Ella se giró. Scialoja tenía el rostro desencajado. De pronto parecía como si hubiera envejecido varios años.

—¿Un día duro? —tanteó ella, rebajando la tensión.

Scialoja le explicó el encuentro con Corazza. Le habló del olor a muerte que se respiraba en aquella habitación. Y sí, si realmente le importaba, sí que había sentido alguna tentación con aquella fulanilla.

—Quería demostrarme a mí mismo que aún era capaz —susurró.

—¿Capaz de qué? ¿De traicionarme? Nunca te he pedido la exclusiva, que yo sepa.

—No. Estoy hablando de otra cosa. Algo que tiene que ver con la vida y con la muerte…

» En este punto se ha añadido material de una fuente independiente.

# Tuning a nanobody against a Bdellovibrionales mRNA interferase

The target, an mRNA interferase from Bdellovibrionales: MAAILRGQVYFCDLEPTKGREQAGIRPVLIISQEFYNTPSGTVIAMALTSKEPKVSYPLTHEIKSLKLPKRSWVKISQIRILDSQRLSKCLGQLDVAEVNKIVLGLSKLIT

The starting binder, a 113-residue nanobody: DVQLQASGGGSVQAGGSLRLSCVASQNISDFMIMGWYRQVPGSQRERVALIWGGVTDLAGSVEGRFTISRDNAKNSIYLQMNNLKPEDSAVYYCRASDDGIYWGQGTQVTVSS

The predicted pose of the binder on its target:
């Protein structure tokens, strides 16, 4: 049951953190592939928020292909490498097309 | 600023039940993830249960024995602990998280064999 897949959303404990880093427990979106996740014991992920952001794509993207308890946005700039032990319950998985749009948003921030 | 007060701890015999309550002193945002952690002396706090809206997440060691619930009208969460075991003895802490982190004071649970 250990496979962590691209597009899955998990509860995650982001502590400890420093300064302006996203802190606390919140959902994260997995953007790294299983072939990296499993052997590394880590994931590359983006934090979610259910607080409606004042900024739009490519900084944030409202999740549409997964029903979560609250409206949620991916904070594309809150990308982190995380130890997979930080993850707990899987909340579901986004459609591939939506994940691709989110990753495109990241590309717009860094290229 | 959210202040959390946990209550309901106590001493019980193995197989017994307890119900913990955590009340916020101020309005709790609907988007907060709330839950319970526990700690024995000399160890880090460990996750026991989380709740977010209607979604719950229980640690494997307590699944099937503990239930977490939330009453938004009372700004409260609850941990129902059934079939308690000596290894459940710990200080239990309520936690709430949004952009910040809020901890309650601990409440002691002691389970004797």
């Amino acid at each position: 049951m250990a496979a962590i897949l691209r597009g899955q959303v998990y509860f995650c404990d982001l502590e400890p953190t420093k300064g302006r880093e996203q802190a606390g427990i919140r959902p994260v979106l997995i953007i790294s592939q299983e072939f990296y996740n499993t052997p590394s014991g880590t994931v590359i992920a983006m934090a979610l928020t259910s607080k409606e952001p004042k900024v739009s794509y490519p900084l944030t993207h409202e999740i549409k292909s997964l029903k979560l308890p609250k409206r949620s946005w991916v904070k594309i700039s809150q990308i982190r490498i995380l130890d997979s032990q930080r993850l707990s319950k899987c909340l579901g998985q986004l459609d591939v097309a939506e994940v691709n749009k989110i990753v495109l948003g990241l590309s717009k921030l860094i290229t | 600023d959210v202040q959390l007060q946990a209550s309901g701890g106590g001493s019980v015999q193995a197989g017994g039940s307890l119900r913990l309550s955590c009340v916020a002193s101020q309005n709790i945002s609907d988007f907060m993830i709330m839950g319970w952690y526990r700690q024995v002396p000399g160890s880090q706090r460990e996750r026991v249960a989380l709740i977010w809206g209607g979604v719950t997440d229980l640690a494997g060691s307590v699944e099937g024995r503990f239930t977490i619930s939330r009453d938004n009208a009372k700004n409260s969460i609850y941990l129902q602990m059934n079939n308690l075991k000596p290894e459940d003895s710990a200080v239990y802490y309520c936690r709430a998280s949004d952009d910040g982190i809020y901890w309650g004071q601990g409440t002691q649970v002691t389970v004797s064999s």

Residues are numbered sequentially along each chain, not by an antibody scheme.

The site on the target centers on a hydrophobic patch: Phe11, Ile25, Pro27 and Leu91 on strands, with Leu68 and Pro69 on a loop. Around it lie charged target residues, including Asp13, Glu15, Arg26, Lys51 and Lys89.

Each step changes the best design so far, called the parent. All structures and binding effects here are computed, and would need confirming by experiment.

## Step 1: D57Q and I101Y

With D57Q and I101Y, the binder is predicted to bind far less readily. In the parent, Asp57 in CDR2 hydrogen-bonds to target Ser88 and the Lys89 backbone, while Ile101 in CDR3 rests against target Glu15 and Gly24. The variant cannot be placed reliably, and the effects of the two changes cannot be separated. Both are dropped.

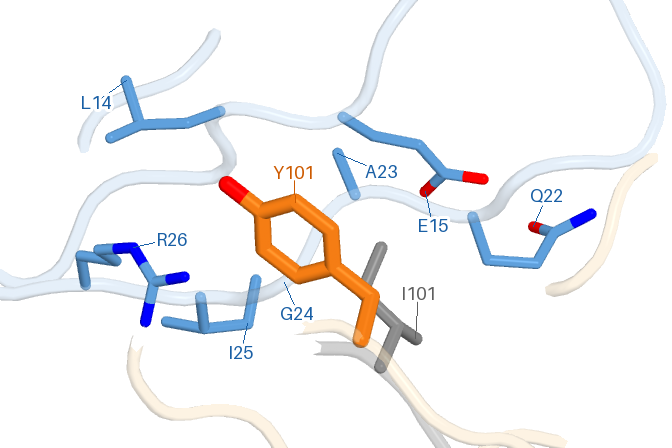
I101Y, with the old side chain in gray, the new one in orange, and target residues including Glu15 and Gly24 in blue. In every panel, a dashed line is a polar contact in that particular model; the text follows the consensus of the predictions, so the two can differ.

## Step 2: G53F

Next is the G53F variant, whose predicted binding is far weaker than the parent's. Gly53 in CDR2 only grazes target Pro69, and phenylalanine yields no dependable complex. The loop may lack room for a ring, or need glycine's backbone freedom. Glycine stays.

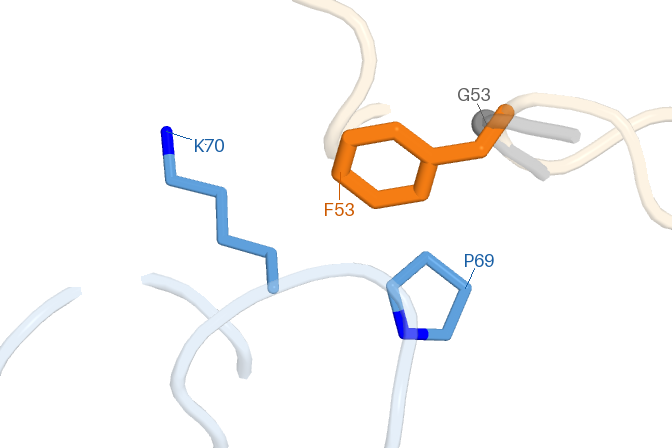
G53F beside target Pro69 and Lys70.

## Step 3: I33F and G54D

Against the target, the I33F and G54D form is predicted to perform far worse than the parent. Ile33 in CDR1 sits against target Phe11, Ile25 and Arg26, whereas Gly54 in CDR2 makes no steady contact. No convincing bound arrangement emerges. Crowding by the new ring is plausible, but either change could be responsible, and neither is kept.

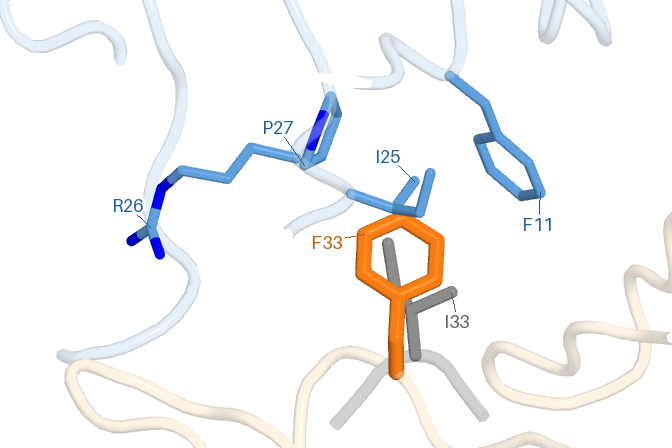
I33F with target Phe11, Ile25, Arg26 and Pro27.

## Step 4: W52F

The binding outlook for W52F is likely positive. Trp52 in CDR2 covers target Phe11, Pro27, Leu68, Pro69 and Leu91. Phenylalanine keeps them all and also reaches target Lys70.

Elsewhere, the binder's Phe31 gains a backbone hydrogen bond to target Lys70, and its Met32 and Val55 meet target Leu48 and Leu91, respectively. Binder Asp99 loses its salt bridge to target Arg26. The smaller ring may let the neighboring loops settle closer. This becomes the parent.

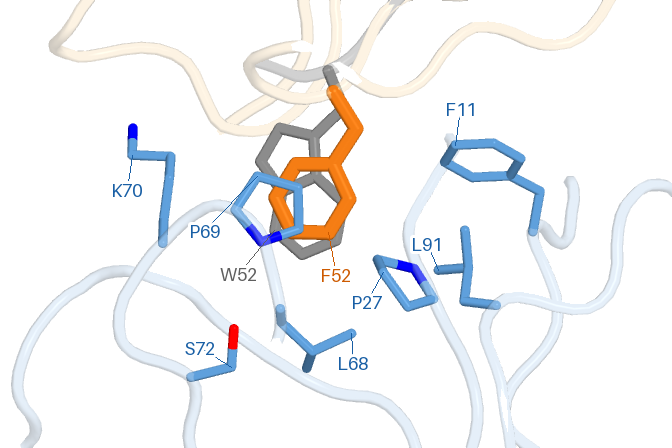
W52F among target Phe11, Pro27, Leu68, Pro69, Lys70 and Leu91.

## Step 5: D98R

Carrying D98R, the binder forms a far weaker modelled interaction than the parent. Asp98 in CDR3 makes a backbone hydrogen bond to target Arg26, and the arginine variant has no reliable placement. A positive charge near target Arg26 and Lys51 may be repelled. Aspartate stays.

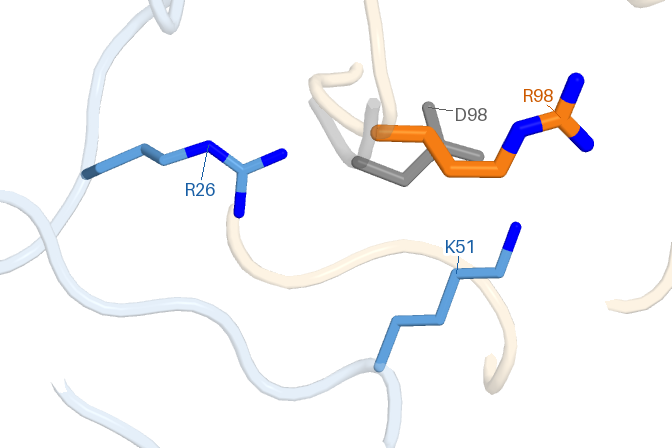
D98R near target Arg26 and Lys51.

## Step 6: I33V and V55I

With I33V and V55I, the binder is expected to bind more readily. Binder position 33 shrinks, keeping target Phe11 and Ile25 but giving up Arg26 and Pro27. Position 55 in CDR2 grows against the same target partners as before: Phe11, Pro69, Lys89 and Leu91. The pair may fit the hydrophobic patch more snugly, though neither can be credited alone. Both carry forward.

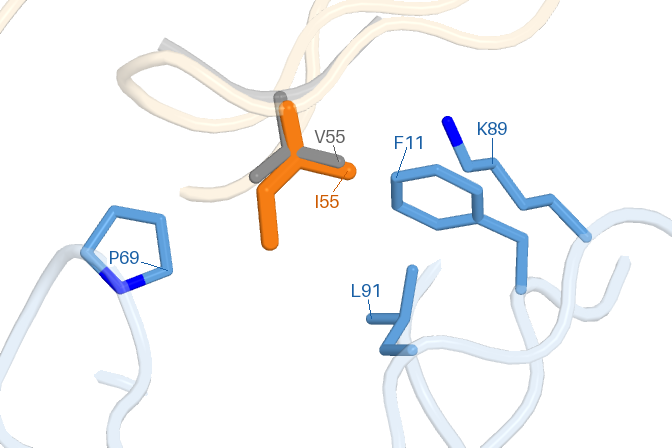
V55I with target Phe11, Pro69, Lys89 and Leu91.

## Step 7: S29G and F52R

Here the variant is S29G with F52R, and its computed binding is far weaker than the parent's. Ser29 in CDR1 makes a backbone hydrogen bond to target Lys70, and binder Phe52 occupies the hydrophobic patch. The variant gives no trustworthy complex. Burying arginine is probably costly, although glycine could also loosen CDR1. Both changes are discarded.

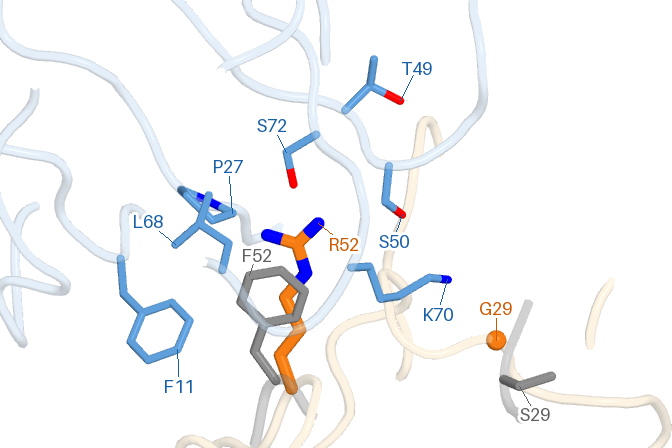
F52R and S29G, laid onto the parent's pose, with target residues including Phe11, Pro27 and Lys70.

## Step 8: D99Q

—¿No te parece que exageras?

—Hay un montón de gente que espera algo de mí, Patrizia. Pero yo soy el primero que no sabe dónde empezar. A veces no sé exactamente ni quién soy…

—¡Oh, Dios mío, no, por favor! ¡No la soporto, esa autocompasión! La próxima putilla que encuentres, tíratela, por favor. ¡Así después tendrás algo más serio por lo que lamentarte!

—¿Por qué eres tan mala conmigo, Patrizia?

Aquella frase infantil le tocó el corazón. Patrizia se quedó rígida. Mala. Había sido mala. Un niño que riñe a la mamá, y en su lamento se esconde el doloroso estupor del que no comprende. Porque no hay nada que comprender. Depende de cómo estás hecho. Y de lo que te han hecho. Su madre pasaba días enteros tumbada en la más absoluta oscuridad. Se quejaba continuamente de insistentes dolores. Si Patrizia se le acercaba, la echaba inexorablemente. Si insistía, la madre pasaba del lamento a los gritos. Un día Patrizia había recogido por la calle un perrillo abandonado. Cuando se lo enseñó a su madre, ésta se puso a gritar: «¡Llévate de aquí a esa bestia asquerosa, fuera de mi casa!». Patrizia se había echado a llorar. Un llanto inútil. Su madre dejó de dirigirle la palabra. Patrizia comprendió que su madre había muerto. Seguía alimentándose, lamentándose, vegetando. Pero estaba muerta. Y ella empezó a coleccionar animalitos de peluche. A ellos les confiaba sus penas, sus sueños. Pero un animalito de peluche no puede responderte. Un animalito de peluche es una cosa graciosa, pero muerta. Y fue entonces cuando ella, al igual que su madre, empezó a morir. Se sentó al lado de Scialoja. Él se lanzó entre sus pequeños senos. Aspiró su perfume, mezclado con el de la piel de la chaqueta. Ella le alborotó el cabello.

—Perdóname —susurró.

Y en aquel preciso instante comprendió, consternada, que empezaba a ser sincera.